The authors tackled the problem of slow simulation speeds and convoluted codebases in Multi-Agent Reinforcement Learning (MARL) for Traffic Signal Control (TSC) by introducing PyTSC, a unified platform that integrates simulators like SUMO and CityFlow with a streamlined API, enabling efficient training and evaluation of MARL algorithms.
Multi-Agent Reinforcement Learning (MARL) presents a promising approach for addressing the complexity of Traffic Signal Control (TSC) in urban environments. However, existing platforms for MARL-based TSC research face challenges such as slow simulation speeds and convoluted, difficult-to-maintain codebases.

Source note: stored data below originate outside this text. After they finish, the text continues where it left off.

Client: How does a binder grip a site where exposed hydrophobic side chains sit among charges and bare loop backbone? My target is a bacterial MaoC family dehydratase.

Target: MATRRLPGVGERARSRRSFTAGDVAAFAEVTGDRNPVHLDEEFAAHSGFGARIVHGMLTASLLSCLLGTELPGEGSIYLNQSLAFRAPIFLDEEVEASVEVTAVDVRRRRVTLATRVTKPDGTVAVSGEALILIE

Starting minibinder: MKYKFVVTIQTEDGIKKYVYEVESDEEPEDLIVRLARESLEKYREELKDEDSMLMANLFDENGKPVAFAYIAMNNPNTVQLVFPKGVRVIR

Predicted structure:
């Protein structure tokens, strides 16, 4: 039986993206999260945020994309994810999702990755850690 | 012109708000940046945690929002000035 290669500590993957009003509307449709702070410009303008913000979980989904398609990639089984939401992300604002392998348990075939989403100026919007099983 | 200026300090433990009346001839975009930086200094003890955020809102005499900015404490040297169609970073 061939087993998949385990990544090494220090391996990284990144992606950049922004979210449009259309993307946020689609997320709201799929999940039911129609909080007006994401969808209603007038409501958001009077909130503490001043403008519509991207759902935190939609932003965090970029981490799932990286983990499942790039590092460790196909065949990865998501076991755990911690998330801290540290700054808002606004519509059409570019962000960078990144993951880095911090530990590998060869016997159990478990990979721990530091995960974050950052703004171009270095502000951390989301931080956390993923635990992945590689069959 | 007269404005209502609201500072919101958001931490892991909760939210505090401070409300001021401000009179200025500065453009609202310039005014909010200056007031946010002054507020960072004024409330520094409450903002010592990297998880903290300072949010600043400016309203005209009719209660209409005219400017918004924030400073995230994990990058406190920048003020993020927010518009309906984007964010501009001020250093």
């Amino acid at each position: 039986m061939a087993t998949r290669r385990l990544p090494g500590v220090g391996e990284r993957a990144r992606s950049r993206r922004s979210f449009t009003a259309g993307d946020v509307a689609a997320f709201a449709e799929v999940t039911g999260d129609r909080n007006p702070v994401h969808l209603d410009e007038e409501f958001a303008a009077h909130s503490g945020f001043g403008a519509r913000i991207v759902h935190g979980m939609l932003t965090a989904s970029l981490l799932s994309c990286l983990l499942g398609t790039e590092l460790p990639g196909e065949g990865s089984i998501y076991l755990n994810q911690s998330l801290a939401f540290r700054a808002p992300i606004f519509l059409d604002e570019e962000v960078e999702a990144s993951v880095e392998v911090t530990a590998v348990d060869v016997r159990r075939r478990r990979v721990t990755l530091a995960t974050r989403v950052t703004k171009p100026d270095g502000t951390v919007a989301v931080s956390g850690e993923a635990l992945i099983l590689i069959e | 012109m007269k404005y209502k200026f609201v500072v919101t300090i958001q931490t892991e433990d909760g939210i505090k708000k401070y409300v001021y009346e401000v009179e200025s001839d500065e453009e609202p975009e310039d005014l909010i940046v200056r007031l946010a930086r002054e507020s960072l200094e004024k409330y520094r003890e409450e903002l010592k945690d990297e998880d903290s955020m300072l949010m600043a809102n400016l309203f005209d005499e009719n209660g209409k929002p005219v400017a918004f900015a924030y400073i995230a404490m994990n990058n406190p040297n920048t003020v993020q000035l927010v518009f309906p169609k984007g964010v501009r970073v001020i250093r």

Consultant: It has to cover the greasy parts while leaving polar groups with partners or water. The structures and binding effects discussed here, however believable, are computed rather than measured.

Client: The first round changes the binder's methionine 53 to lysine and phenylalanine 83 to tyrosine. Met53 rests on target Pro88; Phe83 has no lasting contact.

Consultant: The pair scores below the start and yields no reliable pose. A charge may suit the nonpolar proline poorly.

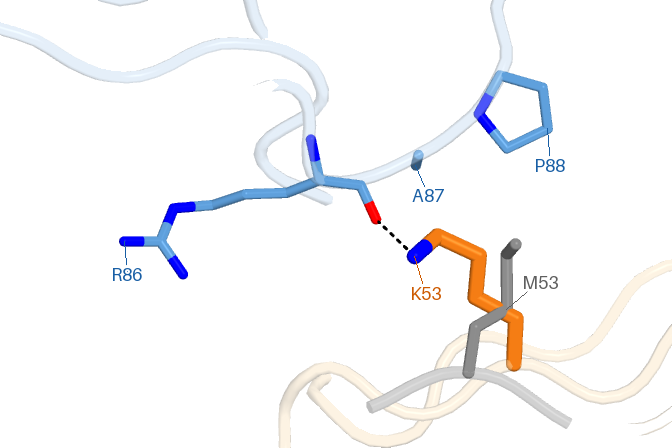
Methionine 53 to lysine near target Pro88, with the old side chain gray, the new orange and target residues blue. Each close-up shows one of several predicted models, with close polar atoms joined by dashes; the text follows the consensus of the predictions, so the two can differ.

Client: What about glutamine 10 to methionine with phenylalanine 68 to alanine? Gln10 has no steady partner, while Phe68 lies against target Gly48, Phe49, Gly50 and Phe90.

To address these limitations, we introduce PyTSC, a robust and flexible simulation environment that facilitates the training and evaluation of MARL algorithms for TSC. PyTSC integrates multiple simulators, such as SUMO and CityFlow, and offers a streamlined API, empowering researchers to explore a broad spectrum of MARL approaches efficiently. PyTSC accelerates experimentation and provides new opportunities for advancing intelligent traffic management systems in real-world applications.